Friends remember man killed in fight
Brutal death the second to occur at House 2206C
KIRSTEN MURPHY
Dale Pearce was a rough diamond with a penchant for breakfast in bed and pin collecting, say people who buried him on June 6.
Pearce, 50, died on May 31 after receiving a severe beating at House 2206C in Iqaluit on May 24.
Chris Dederick, 33, has been charged with aggravated assault.
Pearce’s girlfriend Ulluriak Nutaraluk was in Ottawa when he died. But SARS precautions limited visiting hours at the Ottawa Civic Hospital, and as a result, Nutaraluk was not at Pearce’s side when he died.
“He was my everything. My mind, my mouth,” Nutaraluk said in an interview from the home the couple shared near the beach in Iqaluit. “We did everything together.”
She’ll remember her common-law husband of nine years for his extensive pin collection and for serving her breakfast in bed.
“He always made me laugh, even when I was grumpy,” she said.
Pearce moved North in the early 1980s. He lived in Cape Dorset, where he married, had children and lived at an outpost camp.
Doug Workman, president of the Nunavut Employees Union, also lived in Cape Dorset at the time and remembers Pearce as an entertainer.
“He was a character, a survivor,” Workman said.
Dave Stephens met Pearce in 1993 after Pearce moved to Iqaluit from Cape Dorset. The two worked at the Toonoonik Hotel restaurant before it closed in 2002.
Stephens was one of 60 people who gathered at the Anglican Church for Pearce’s funeral.

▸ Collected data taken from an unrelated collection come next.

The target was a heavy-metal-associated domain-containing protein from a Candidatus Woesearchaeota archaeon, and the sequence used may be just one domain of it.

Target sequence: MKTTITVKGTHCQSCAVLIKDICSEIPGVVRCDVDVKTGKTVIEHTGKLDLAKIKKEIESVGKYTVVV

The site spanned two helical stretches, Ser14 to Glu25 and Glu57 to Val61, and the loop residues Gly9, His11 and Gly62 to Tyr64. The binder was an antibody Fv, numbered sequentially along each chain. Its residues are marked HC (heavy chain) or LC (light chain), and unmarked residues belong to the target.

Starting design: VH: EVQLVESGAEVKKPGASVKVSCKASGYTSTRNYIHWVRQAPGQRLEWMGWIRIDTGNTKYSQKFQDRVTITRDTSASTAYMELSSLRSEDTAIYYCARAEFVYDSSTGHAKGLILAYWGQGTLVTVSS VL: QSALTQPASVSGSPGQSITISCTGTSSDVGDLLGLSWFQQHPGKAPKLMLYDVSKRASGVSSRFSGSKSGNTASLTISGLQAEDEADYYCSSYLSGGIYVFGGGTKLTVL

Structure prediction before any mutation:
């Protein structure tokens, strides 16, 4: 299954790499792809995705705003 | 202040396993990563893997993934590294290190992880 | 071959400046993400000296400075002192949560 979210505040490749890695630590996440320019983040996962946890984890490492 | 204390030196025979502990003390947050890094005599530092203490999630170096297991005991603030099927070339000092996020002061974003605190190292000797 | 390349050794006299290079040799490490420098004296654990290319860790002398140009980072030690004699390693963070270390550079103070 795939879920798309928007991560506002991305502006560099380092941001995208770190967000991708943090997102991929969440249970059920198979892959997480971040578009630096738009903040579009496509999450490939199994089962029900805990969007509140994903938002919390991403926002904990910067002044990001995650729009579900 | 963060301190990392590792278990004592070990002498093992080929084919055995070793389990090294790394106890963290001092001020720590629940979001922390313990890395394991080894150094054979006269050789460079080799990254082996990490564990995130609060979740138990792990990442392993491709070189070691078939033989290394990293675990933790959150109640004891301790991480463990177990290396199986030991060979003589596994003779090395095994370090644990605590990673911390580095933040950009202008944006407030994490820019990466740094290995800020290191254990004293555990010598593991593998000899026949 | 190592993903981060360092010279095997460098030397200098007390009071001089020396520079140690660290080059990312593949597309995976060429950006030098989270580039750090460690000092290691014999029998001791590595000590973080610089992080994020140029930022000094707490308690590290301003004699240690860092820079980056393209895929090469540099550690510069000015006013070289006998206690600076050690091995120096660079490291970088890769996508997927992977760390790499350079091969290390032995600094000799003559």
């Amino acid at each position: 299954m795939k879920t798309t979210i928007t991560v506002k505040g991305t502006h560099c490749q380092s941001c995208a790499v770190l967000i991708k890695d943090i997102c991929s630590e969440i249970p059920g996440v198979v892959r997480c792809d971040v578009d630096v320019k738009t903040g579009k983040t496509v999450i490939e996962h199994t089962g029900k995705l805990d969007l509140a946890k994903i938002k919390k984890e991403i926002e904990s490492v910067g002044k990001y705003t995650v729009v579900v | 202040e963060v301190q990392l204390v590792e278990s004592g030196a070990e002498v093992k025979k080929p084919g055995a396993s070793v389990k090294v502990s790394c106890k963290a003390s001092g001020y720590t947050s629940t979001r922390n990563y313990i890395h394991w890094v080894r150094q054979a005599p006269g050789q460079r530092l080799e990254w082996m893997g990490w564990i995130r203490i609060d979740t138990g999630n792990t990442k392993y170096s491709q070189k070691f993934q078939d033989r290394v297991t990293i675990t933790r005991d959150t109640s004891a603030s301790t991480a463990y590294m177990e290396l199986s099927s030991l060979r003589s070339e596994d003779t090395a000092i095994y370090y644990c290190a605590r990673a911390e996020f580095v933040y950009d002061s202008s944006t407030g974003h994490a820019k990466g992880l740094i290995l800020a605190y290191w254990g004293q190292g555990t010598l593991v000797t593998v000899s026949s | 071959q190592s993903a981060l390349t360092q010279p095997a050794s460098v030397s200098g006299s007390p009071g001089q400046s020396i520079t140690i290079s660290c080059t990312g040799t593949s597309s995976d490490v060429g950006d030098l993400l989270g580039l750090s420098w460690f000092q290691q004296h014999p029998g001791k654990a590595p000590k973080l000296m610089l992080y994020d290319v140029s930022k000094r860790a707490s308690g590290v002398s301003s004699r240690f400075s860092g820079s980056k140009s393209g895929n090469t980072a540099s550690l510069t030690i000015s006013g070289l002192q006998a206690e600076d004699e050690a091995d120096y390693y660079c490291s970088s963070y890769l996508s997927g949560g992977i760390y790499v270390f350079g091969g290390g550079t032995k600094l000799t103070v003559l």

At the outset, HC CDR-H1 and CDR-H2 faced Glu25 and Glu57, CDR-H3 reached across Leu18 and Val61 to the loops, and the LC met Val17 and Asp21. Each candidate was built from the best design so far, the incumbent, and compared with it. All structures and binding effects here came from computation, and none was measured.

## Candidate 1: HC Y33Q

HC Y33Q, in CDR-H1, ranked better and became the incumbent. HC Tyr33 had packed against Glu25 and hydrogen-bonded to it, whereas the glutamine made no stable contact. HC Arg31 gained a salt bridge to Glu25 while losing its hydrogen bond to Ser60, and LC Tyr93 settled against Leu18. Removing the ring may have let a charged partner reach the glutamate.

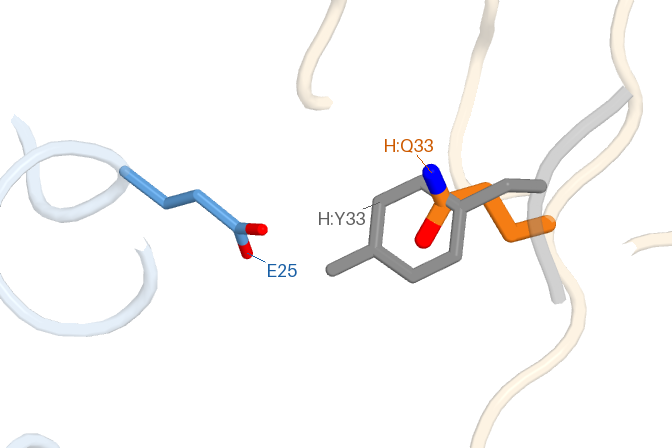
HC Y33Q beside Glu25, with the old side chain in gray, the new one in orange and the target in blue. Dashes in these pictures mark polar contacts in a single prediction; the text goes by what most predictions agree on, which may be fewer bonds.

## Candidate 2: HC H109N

“Each summer we’d set up tents at the Causeway. The last time he called he was keen on buying a tent from us. He was excited about camping,” Stephens said.
Pearce’s death, the second caused by a beating at House 2206C, has Stephens searching for answers.

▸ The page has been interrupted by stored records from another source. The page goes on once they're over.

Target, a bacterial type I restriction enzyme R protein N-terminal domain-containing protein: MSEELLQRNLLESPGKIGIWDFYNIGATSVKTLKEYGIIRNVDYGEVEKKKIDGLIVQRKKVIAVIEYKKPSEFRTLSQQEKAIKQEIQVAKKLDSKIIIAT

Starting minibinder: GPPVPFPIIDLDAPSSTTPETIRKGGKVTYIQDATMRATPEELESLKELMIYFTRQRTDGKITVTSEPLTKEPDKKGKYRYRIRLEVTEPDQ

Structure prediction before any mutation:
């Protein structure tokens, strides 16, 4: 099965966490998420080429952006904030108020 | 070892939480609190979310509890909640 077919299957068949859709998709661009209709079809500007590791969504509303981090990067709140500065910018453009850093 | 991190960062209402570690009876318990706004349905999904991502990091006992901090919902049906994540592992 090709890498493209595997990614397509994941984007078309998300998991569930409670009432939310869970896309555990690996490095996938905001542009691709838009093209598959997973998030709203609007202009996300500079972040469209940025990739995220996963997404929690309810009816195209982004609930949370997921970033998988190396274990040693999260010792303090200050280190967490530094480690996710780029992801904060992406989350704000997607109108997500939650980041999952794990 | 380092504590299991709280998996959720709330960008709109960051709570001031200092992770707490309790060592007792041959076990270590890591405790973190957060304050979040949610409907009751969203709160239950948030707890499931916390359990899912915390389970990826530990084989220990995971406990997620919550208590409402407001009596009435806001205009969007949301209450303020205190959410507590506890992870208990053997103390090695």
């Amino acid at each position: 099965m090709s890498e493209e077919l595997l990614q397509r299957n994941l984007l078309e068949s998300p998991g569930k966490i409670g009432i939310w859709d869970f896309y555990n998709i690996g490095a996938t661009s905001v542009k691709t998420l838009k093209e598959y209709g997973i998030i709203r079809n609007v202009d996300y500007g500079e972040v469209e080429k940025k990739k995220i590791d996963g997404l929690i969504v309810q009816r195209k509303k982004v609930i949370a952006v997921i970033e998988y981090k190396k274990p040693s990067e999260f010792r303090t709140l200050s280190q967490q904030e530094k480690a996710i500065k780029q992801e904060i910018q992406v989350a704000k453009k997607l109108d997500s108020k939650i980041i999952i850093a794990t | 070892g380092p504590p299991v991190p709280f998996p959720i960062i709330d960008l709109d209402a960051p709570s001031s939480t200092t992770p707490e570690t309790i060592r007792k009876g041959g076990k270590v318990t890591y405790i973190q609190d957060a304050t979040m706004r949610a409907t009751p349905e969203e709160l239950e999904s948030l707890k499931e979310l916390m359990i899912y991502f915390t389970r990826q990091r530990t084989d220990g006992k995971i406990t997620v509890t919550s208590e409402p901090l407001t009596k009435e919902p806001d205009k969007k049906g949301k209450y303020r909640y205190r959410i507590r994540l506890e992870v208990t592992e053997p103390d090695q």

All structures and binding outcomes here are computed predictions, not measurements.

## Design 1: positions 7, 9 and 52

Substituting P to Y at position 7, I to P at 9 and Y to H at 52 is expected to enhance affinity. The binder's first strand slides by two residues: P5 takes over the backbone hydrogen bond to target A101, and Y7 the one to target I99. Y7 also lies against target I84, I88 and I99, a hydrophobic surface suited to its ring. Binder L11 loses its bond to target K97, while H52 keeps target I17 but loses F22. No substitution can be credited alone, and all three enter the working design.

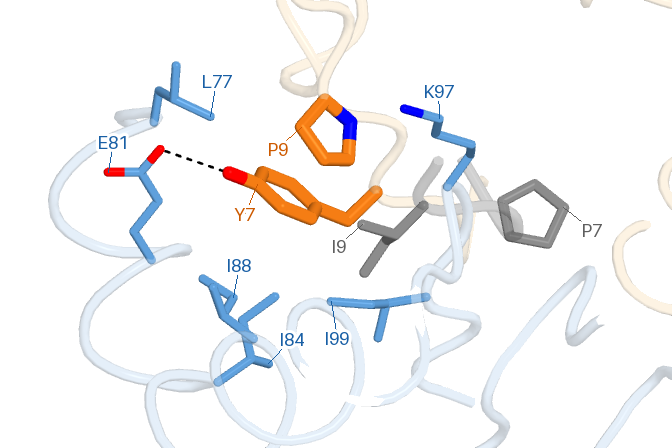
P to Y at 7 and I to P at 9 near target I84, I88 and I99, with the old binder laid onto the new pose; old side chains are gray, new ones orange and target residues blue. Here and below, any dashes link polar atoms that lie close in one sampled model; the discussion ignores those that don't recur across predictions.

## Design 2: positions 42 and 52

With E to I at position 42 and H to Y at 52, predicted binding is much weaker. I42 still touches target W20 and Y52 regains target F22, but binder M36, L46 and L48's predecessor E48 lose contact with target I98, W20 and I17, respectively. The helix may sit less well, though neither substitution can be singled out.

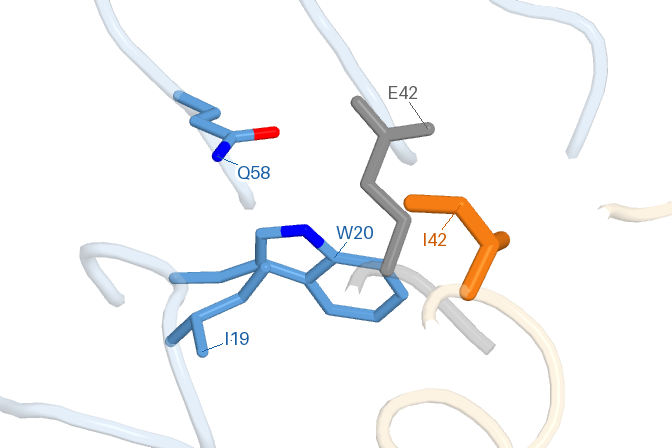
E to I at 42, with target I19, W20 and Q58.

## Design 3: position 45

“It’s a tragedy and I hope justice will be served in heaven and here in the courts,” he said.
Shoatee Joannie, 39, died in September 1999 from blunt force trauma to the head after a beating in the same house. No witnesses have come forward and Joannie’s murder remains unsolved.

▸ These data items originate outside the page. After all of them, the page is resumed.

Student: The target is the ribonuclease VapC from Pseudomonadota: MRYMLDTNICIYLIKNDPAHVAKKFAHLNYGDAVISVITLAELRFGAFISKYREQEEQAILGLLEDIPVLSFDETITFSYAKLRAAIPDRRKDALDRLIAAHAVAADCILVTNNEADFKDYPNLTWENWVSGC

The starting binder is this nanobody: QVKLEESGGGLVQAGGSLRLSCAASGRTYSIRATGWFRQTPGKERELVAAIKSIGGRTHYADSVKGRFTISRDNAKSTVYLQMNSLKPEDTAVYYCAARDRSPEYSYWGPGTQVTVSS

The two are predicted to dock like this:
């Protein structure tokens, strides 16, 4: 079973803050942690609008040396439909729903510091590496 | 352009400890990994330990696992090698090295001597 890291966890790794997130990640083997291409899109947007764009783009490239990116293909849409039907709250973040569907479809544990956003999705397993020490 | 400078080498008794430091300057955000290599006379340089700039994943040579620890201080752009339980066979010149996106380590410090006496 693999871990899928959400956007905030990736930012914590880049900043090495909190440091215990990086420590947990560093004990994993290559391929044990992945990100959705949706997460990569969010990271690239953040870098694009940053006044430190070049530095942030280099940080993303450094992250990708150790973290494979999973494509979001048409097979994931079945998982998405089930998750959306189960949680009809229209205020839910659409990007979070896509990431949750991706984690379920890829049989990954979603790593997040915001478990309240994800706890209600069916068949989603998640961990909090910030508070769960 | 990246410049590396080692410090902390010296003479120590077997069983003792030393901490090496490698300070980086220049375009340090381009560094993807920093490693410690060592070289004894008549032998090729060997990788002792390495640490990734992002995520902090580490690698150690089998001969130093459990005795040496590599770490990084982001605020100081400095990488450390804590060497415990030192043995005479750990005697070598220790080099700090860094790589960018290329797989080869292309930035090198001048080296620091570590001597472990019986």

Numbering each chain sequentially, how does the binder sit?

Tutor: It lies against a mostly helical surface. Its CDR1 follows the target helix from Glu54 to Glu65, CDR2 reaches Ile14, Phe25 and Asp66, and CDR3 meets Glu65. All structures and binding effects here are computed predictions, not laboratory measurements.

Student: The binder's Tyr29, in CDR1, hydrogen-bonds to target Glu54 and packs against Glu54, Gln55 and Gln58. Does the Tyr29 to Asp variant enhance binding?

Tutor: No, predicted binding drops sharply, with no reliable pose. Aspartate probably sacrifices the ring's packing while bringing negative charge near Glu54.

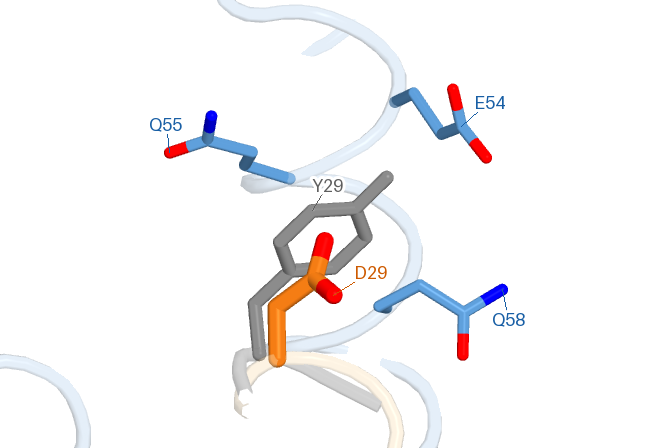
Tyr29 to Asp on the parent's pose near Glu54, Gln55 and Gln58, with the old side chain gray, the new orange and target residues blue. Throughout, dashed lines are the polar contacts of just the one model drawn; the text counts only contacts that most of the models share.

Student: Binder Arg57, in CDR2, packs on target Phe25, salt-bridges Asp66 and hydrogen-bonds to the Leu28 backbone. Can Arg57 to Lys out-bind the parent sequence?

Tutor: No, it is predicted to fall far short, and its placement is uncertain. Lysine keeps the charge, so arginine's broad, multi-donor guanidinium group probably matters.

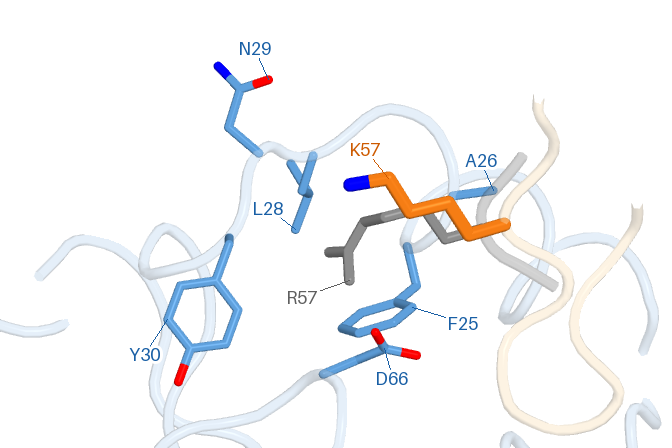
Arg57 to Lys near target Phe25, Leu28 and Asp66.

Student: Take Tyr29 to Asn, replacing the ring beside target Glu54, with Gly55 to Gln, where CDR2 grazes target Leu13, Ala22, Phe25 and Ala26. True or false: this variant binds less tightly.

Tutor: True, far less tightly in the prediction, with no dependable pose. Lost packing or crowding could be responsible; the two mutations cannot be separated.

The last time Stephens and Pearce spoke was a week before Pearce was beaten.
“I’d heard something had happened up at that house but I had no idea it was Dale. As far as I’m concerned he was at the wrong place at the wrong time. It was shocking. I lost a good, dear friend,” Stephens said.
Pearce’s brother in Ottawa did not attend the funeral, Stephens said. Nor did his children in Cape Dorset.
Dederick was charged after the beating, before Pearce died from his injuries. RCMP Sgt. Greg Bursey said the charge has not been raised to homicide.
“It’s not something we’ll be able to make an immediate decision on,” Bursey said.
“We have a preliminary report [as to the cause of death] but we’re waiting for the full report.”